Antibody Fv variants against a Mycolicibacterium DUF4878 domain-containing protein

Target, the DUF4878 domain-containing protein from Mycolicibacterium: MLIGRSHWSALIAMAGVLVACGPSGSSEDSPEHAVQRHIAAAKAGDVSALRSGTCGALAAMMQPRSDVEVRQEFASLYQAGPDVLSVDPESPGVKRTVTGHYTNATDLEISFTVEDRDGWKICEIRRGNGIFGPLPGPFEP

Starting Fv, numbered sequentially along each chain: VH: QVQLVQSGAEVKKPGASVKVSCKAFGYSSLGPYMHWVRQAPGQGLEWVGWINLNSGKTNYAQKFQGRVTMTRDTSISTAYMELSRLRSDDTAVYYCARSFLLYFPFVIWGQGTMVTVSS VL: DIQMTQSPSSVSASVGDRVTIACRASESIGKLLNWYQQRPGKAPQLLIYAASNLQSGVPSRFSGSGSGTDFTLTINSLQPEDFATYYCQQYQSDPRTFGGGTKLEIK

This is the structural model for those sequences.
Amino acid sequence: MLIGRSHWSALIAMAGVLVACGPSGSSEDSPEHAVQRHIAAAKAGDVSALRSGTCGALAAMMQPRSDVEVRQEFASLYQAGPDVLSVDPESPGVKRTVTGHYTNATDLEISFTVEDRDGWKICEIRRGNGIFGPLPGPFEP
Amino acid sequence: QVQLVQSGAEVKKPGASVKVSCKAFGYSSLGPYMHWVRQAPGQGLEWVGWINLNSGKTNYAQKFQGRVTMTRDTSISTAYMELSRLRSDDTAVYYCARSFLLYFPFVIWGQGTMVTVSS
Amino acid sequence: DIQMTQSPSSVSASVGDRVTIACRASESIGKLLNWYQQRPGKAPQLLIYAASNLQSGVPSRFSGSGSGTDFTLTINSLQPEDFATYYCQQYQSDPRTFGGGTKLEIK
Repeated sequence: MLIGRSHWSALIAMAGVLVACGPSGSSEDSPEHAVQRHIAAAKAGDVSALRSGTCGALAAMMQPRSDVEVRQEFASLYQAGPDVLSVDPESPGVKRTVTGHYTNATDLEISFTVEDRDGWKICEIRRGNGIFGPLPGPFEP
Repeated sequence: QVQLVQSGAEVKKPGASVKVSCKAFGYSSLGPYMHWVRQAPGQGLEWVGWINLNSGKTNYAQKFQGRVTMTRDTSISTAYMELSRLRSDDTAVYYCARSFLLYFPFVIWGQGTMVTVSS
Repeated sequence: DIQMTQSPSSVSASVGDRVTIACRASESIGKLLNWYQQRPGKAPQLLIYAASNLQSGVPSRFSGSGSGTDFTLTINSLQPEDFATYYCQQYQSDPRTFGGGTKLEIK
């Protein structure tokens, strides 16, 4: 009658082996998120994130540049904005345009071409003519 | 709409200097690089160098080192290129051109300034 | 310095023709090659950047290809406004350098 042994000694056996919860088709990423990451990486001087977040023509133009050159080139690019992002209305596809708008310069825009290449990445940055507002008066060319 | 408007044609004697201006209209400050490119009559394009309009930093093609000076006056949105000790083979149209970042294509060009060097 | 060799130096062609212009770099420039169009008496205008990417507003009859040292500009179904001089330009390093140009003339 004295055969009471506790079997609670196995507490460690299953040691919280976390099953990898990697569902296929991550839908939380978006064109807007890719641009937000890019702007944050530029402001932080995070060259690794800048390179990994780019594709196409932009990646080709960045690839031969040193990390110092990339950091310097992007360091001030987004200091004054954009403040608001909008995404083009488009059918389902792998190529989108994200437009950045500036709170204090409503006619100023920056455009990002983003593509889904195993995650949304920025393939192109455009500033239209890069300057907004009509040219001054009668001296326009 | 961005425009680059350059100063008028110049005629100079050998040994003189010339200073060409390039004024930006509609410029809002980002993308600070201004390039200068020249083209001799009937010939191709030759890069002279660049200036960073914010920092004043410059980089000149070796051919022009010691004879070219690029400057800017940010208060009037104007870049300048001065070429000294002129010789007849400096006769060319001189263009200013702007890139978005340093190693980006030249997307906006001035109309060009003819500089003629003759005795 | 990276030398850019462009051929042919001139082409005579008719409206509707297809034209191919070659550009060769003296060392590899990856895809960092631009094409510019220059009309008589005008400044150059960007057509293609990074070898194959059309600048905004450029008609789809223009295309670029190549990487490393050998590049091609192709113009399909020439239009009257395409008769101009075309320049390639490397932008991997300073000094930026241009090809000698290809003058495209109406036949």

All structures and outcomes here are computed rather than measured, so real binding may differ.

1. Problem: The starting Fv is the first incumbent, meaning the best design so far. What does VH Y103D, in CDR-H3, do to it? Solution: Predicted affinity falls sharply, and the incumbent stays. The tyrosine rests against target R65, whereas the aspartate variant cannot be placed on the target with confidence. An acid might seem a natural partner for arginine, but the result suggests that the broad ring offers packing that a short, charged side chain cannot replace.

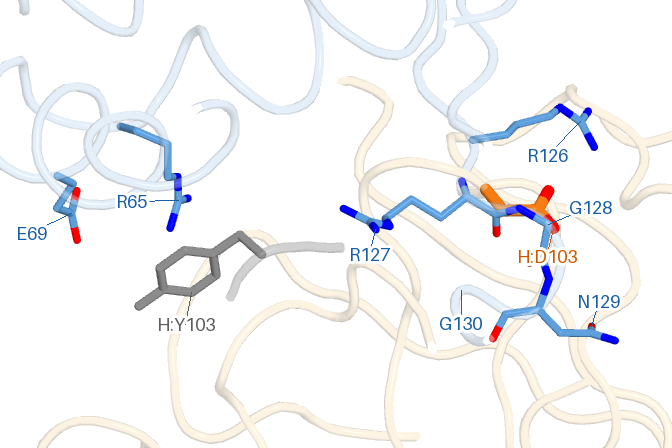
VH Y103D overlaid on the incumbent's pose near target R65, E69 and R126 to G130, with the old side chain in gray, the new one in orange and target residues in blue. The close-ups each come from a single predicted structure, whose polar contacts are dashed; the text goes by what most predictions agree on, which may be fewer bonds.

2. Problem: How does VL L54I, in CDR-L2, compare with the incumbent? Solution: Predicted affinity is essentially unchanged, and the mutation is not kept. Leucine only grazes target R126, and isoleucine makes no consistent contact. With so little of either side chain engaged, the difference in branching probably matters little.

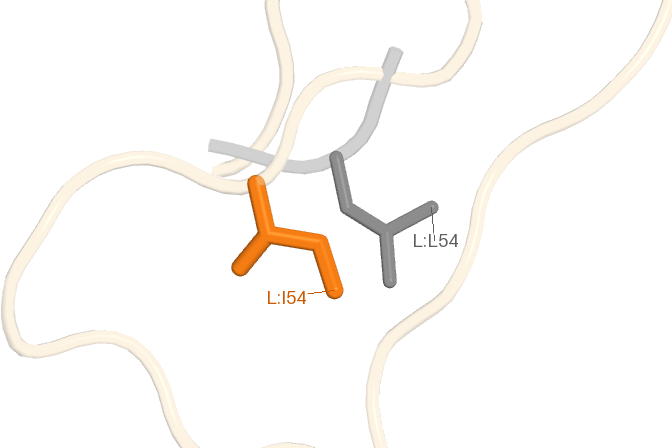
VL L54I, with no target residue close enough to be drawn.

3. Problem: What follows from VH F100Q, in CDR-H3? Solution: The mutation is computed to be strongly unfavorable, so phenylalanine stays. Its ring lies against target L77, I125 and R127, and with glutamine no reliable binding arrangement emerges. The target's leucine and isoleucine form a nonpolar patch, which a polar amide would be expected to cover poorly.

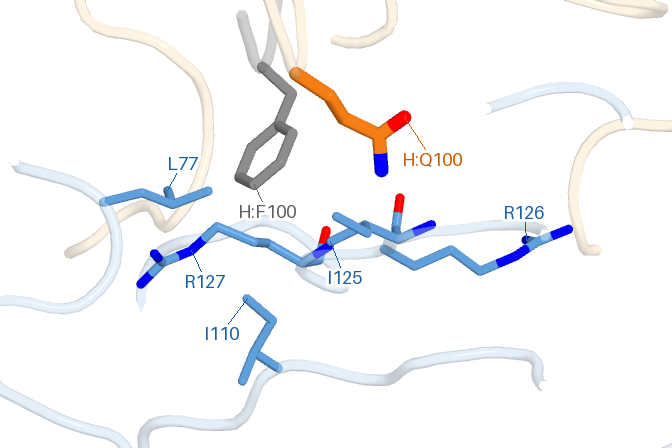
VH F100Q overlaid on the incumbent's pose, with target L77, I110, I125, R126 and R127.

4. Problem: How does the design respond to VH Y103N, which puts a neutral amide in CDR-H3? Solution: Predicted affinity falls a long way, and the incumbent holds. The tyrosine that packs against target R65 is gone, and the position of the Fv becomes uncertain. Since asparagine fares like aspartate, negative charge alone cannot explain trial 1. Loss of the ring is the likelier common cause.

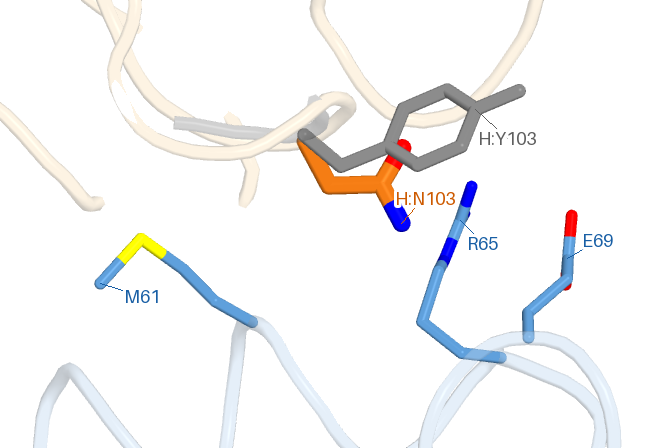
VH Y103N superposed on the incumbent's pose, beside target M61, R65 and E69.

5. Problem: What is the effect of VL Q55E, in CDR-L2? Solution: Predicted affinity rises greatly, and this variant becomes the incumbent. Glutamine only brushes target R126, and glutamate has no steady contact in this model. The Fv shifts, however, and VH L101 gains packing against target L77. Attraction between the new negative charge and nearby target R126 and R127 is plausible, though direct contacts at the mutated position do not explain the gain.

----------

Reproduce, with no other lines, the run of lines that begins with the one containing "VH Y103N superposed" and ends with the last line of the material.

■ TASK RESULT ■
VH Y103N superposed on the incumbent's pose, beside target M61, R65 and E69.

5. Problem: What is the effect of VL Q55E, in CDR-L2? Solution: Predicted affinity rises greatly, and this variant becomes the incumbent. Glutamine only brushes target R126, and glutamate has no steady contact in this model. The Fv shifts, however, and VH L101 gains packing against target L77. Attraction between the new negative charge and nearby target R126 and R127 is plausible, though direct contacts at the mutated position do not explain the gain.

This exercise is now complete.